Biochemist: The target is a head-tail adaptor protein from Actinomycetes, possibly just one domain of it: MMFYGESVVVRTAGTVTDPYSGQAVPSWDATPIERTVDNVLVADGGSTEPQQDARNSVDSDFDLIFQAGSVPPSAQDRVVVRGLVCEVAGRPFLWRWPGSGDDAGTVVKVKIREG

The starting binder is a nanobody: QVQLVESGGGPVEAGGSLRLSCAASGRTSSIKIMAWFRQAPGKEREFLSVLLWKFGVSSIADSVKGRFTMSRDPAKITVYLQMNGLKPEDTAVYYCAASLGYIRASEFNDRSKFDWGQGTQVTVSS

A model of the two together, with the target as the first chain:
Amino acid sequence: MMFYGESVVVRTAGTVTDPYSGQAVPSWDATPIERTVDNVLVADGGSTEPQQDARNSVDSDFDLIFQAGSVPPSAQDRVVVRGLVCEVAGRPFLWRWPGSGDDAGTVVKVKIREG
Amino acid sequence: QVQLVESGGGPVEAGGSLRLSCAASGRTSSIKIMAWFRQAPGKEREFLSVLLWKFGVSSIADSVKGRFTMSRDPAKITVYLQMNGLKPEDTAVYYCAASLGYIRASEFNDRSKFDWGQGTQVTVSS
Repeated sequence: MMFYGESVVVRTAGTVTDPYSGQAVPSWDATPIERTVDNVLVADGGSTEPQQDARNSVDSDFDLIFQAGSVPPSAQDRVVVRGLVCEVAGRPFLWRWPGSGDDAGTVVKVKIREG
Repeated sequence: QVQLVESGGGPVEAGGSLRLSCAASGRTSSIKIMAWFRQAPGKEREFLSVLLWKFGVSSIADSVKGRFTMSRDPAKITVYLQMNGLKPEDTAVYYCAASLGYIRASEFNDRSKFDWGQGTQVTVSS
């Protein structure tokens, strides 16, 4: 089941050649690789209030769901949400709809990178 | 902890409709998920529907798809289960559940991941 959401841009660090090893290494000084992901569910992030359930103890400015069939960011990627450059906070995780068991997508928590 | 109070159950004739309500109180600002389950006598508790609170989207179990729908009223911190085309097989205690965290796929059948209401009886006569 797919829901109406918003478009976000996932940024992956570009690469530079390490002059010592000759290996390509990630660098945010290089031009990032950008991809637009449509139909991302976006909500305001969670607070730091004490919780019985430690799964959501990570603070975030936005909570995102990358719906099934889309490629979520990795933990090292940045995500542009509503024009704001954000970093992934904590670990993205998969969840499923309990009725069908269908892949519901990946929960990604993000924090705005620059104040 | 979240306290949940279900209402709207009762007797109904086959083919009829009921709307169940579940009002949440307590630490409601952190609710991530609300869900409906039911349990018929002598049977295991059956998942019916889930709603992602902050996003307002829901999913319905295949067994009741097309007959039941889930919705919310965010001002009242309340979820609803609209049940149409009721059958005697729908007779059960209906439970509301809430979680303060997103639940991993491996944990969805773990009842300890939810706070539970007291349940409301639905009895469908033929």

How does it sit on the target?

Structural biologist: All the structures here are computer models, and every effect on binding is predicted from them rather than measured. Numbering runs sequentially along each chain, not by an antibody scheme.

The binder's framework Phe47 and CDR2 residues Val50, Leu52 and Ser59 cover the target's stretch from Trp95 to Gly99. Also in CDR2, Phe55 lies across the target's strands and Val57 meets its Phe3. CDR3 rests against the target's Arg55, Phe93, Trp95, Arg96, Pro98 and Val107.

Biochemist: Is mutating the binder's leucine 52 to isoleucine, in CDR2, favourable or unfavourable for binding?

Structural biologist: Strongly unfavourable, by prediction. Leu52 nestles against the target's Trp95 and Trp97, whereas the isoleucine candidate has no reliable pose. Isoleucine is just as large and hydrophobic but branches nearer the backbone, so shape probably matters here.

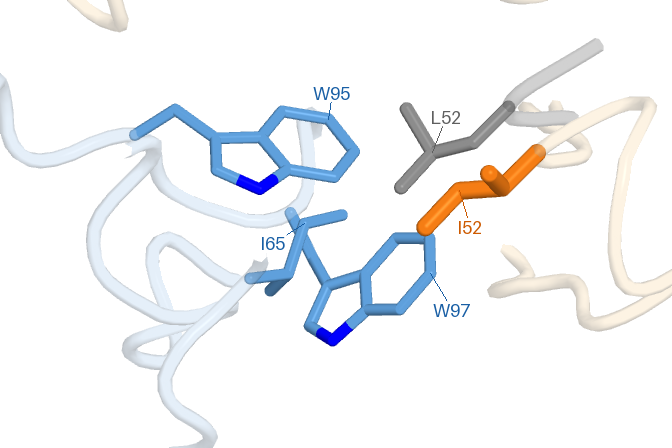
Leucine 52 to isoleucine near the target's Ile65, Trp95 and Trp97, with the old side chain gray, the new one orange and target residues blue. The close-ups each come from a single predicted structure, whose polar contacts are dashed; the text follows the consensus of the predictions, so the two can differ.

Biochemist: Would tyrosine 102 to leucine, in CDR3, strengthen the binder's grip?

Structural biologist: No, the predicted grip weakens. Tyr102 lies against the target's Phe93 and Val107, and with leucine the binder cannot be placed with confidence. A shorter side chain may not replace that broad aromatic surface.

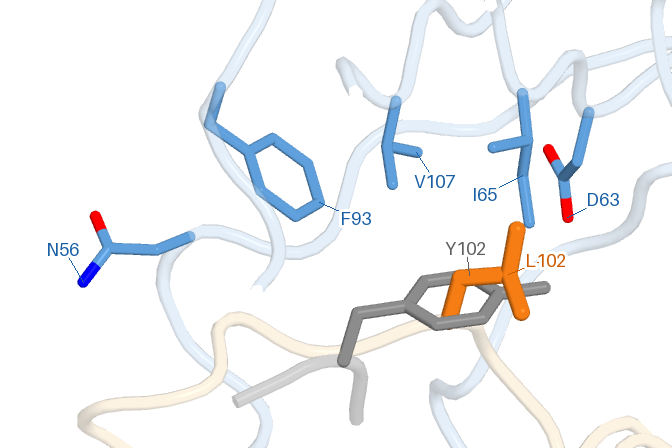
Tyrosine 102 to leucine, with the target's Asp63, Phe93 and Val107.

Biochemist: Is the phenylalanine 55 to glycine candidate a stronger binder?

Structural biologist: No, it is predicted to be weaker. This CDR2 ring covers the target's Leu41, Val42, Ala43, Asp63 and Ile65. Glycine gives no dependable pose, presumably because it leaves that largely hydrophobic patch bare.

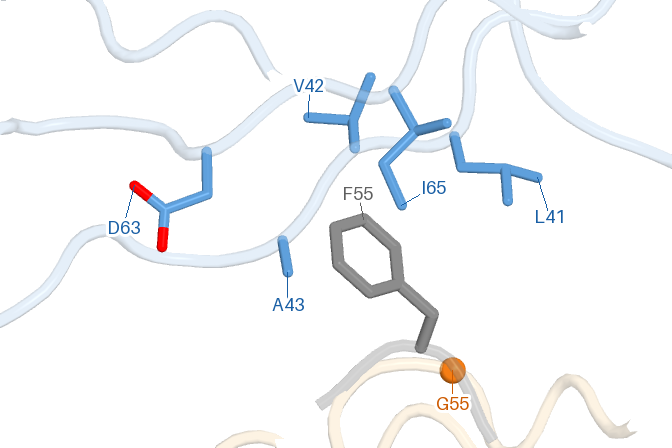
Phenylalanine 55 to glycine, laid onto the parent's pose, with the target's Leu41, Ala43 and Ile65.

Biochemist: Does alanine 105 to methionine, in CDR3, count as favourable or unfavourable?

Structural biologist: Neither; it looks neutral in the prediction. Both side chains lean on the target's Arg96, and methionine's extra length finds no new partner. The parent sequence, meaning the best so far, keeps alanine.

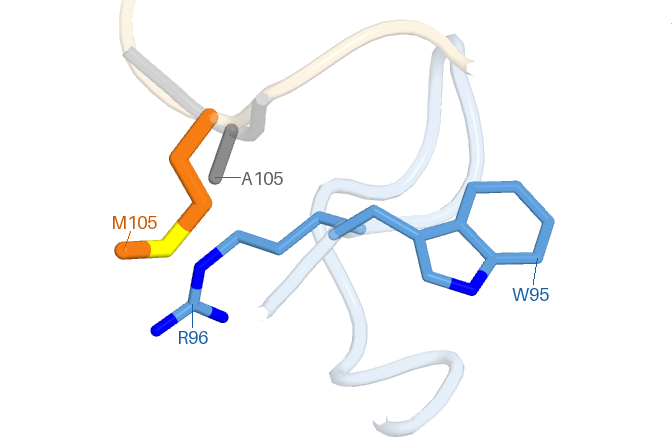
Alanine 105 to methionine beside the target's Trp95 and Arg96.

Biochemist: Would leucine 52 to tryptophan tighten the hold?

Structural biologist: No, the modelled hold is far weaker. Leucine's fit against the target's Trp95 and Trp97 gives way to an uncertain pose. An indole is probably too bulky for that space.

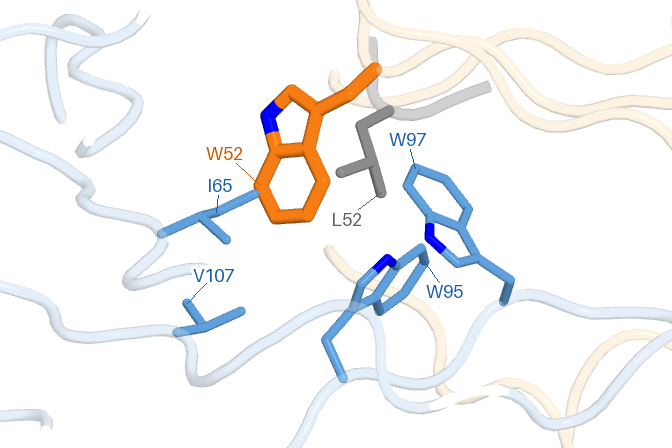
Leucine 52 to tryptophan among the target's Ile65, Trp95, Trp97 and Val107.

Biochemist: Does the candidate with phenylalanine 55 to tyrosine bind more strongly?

.....

**THE PROBLEM:** Print the material in full and exactly; the pictures must not be printed.

**SOLUTION FOR THIS TASK:**
Biochemist: The target is a head-tail adaptor protein from Actinomycetes, possibly just one domain of it: MMFYGESVVVRTAGTVTDPYSGQAVPSWDATPIERTVDNVLVADGGSTEPQQDARNSVDSDFDLIFQAGSVPPSAQDRVVVRGLVCEVAGRPFLWRWPGSGDDAGTVVKVKIREG

The starting binder is a nanobody: QVQLVESGGGPVEAGGSLRLSCAASGRTSSIKIMAWFRQAPGKEREFLSVLLWKFGVSSIADSVKGRFTMSRDPAKITVYLQMNGLKPEDTAVYYCAASLGYIRASEFNDRSKFDWGQGTQVTVSS

A model of the two together, with the target as the first chain:
Amino acid sequence: MMFYGESVVVRTAGTVTDPYSGQAVPSWDATPIERTVDNVLVADGGSTEPQQDARNSVDSDFDLIFQAGSVPPSAQDRVVVRGLVCEVAGRPFLWRWPGSGDDAGTVVKVKIREG
Amino acid sequence: QVQLVESGGGPVEAGGSLRLSCAASGRTSSIKIMAWFRQAPGKEREFLSVLLWKFGVSSIADSVKGRFTMSRDPAKITVYLQMNGLKPEDTAVYYCAASLGYIRASEFNDRSKFDWGQGTQVTVSS
Repeated sequence: MMFYGESVVVRTAGTVTDPYSGQAVPSWDATPIERTVDNVLVADGGSTEPQQDARNSVDSDFDLIFQAGSVPPSAQDRVVVRGLVCEVAGRPFLWRWPGSGDDAGTVVKVKIREG
Repeated sequence: QVQLVESGGGPVEAGGSLRLSCAASGRTSSIKIMAWFRQAPGKEREFLSVLLWKFGVSSIADSVKGRFTMSRDPAKITVYLQMNGLKPEDTAVYYCAASLGYIRASEFNDRSKFDWGQGTQVTVSS
């Protein structure tokens, strides 16, 4: 089941050649690789209030769901949400709809990178 | 902890409709998920529907798809289960559940991941 959401841009660090090893290494000084992901569910992030359930103890400015069939960011990627450059906070995780068991997508928590 | 109070159950004739309500109180600002389950006598508790609170989207179990729908009223911190085309097989205690965290796929059948209401009886006569 797919829901109406918003478009976000996932940024992956570009690469530079390490002059010592000759290996390509990630660098945010290089031009990032950008991809637009449509139909991302976006909500305001969670607070730091004490919780019985430690799964959501990570603070975030936005909570995102990358719906099934889309490629979520990795933990090292940045995500542009509503024009704001954000970093992934904590670990993205998969969840499923309990009725069908269908892949519901990946929960990604993000924090705005620059104040 | 979240306290949940279900209402709207009762007797109904086959083919009829009921709307169940579940009002949440307590630490409601952190609710991530609300869900409906039911349990018929002598049977295991059956998942019916889930709603992602902050996003307002829901999913319905295949067994009741097309007959039941889930919705919310965010001002009242309340979820609803609209049940149409009721059958005697729908007779059960209906439970509301809430979680303060997103639940991993491996944990969805773990009842300890939810706070539970007291349940409301639905009895469908033929």

How does it sit on the target?

Structural biologist: All the structures here are computer models, and every effect on binding is predicted from them rather than measured. Numbering runs sequentially along each chain, not by an antibody scheme.

The binder's framework Phe47 and CDR2 residues Val50, Leu52 and Ser59 cover the target's stretch from Trp95 to Gly99. Also in CDR2, Phe55 lies across the target's strands and Val57 meets its Phe3. CDR3 rests against the target's Arg55, Phe93, Trp95, Arg96, Pro98 and Val107.

Biochemist: Is mutating the binder's leucine 52 to isoleucine, in CDR2, favourable or unfavourable for binding?

Structural biologist: Strongly unfavourable, by prediction. Leu52 nestles against the target's Trp95 and Trp97, whereas the isoleucine candidate has no reliable pose. Isoleucine is just as large and hydrophobic but branches nearer the backbone, so shape probably matters here.

Leucine 52 to isoleucine near the target's Ile65, Trp95 and Trp97, with the old side chain gray, the new one orange and target residues blue. The close-ups each come from a single predicted structure, whose polar contacts are dashed; the text follows the consensus of the predictions, so the two can differ.

Biochemist: Would tyrosine 102 to leucine, in CDR3, strengthen the binder's grip?

Structural biologist: No, the predicted grip weakens. Tyr102 lies against the target's Phe93 and Val107, and with leucine the binder cannot be placed with confidence. A shorter side chain may not replace that broad aromatic surface.

Tyrosine 102 to leucine, with the target's Asp63, Phe93 and Val107.

Biochemist: Is the phenylalanine 55 to glycine candidate a stronger binder?

Structural biologist: No, it is predicted to be weaker. This CDR2 ring covers the target's Leu41, Val42, Ala43, Asp63 and Ile65. Glycine gives no dependable pose, presumably because it leaves that largely hydrophobic patch bare.

Phenylalanine 55 to glycine, laid onto the parent's pose, with the target's Leu41, Ala43 and Ile65.

Biochemist: Does alanine 105 to methionine, in CDR3, count as favourable or unfavourable?

Structural biologist: Neither; it looks neutral in the prediction. Both side chains lean on the target's Arg96, and methionine's extra length finds no new partner. The parent sequence, meaning the best so far, keeps alanine.

Alanine 105 to methionine beside the target's Trp95 and Arg96.

Biochemist: Would leucine 52 to tryptophan tighten the hold?

Structural biologist: No, the modelled hold is far weaker. Leucine's fit against the target's Trp95 and Trp97 gives way to an uncertain pose. An indole is probably too bulky for that space.

Leucine 52 to tryptophan among the target's Ile65, Trp95, Trp97 and Val107.

Biochemist: Does the candidate with phenylalanine 55 to tyrosine bind more strongly?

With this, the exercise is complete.